The other side of Columbia

I’m gradually emerging from the intensity and focus of the Columbia Invitational.

This year’s version went very well; Matty Skillz put forth a fine showing together with his agile assistants David Yin and Caitlin Halprin. They all fundamentally got it. I like it when I can run tournaments where the folks I’m helping understand the purpose and the aim of a tournament, and I don’t have to have arguments about priorities and investment in the future and showing the kids a good time versus profit. Some college teams, like Columbia, want to really put on a good time and if they make a little money on the side, then that’s terrific. Others are driven solely by profit. I have little interest in the long term in the latter sort of tournament; they’re impossible to improve over the long term.

If I’m not arguing that point with college hosts, I can spend more time refining the actual tournament. My role in these things is to remember last year’s mistakes and victories, and attempt to repeat the latter while avoiding the former. If we all agree on the ideal — showing a good time to the kids who attend — then the details are all we need worry about. When priorities conflict, I get gravely unhappy, not least because then last year’s problems aren’t fixable because the host schools do not care about them much. I also tend to start spending ridiculous amounts of money on meals and other frills.

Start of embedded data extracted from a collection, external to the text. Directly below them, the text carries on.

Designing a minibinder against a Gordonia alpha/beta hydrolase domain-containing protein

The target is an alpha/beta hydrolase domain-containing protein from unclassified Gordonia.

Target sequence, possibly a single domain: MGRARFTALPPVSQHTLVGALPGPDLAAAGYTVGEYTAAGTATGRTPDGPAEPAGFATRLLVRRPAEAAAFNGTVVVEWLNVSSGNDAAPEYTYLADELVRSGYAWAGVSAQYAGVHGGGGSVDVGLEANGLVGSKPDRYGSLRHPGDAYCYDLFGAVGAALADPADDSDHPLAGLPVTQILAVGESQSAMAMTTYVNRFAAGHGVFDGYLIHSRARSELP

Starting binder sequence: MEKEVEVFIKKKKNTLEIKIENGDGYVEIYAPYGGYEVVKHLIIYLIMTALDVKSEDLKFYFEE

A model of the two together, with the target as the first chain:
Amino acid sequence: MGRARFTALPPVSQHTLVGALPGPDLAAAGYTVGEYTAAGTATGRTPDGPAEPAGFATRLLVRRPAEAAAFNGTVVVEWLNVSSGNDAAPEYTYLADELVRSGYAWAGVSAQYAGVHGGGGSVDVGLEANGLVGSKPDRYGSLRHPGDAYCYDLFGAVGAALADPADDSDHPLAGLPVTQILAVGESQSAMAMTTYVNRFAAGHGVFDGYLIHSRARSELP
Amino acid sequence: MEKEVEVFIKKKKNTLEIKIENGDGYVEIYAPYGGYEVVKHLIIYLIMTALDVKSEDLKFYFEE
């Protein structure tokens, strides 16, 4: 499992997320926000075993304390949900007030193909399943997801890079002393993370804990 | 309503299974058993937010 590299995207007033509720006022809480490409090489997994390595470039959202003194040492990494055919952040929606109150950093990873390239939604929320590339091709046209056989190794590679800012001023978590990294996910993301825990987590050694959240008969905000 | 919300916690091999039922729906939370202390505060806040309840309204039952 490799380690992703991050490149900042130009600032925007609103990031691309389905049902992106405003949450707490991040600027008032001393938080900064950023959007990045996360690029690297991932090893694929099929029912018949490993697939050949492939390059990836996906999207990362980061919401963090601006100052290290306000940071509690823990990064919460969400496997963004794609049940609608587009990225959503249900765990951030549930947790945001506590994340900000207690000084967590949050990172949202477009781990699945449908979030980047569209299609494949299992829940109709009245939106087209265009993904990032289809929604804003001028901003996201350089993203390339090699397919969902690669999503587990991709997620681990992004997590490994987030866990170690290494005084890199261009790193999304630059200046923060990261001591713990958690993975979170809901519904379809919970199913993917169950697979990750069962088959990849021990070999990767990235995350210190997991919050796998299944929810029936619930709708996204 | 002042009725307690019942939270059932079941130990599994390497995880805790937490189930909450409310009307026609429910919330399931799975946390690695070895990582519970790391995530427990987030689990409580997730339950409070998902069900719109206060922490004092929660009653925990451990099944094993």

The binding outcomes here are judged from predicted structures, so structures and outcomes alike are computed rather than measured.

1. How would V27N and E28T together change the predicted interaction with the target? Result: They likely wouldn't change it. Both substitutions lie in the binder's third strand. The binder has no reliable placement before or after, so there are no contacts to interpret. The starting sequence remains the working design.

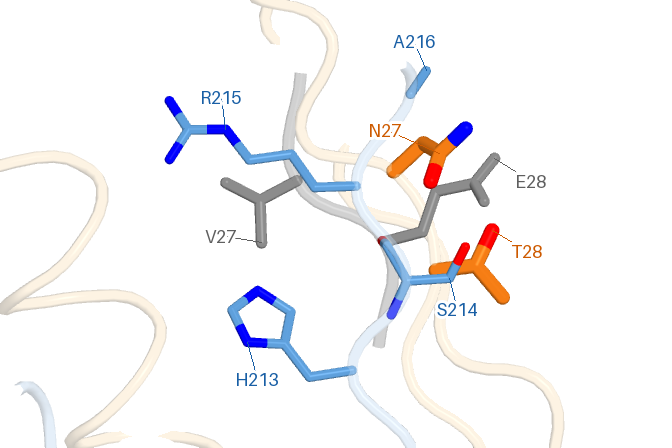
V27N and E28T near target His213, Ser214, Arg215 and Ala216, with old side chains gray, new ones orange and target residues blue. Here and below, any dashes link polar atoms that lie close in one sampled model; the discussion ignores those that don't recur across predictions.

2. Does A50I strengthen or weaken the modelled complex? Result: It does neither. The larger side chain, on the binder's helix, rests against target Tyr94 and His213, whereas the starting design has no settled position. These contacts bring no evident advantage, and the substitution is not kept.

This year’s college crop was 2 out of 3 on the attitude front, which is a good sign for the college tournament world. The odd ones out, those Yalies, I think are coming around as well. I hope they’re not just doing it out of fear that I’ll abandon them (which I would), but because they recognize the genuine value of their tournament.

Our big problem at Columbia was a lack of competent people for tabbing who didn’t need to be told how to do things. Usually we have a raucous party of folks in the tab room there, enough so that everyone gets a break. This year, Emory and Ridge intervened due to a disappearing January weekend. It may not have sucked away our oxygen for quality competitors or judges, both of which we had in spades. But it sure kicked us in the tab staff, as Vaughan and several others were off missing in Atlanta. As far as I knew, the only folks at the tournament who’d run TRPC before were myself, Jonathan (who hates it), Jim Menick, and Anthony Berryhill, whom we hated to lose as a judge. So we ran on a tight, tense shoestring tabwise. C’est la vie, a point of improvement for the next year, when we won’t conflict with anything.

If the online chatter is to be believed, the tournament has passed from a “doubtful finals” bid to a “probably could use a semis” bid in just a few short years. That said, the tournament was tightly fitted to a small campus, so who knows how much growth it can handle. But I think we’ll end up shrinking instead, in a directed way.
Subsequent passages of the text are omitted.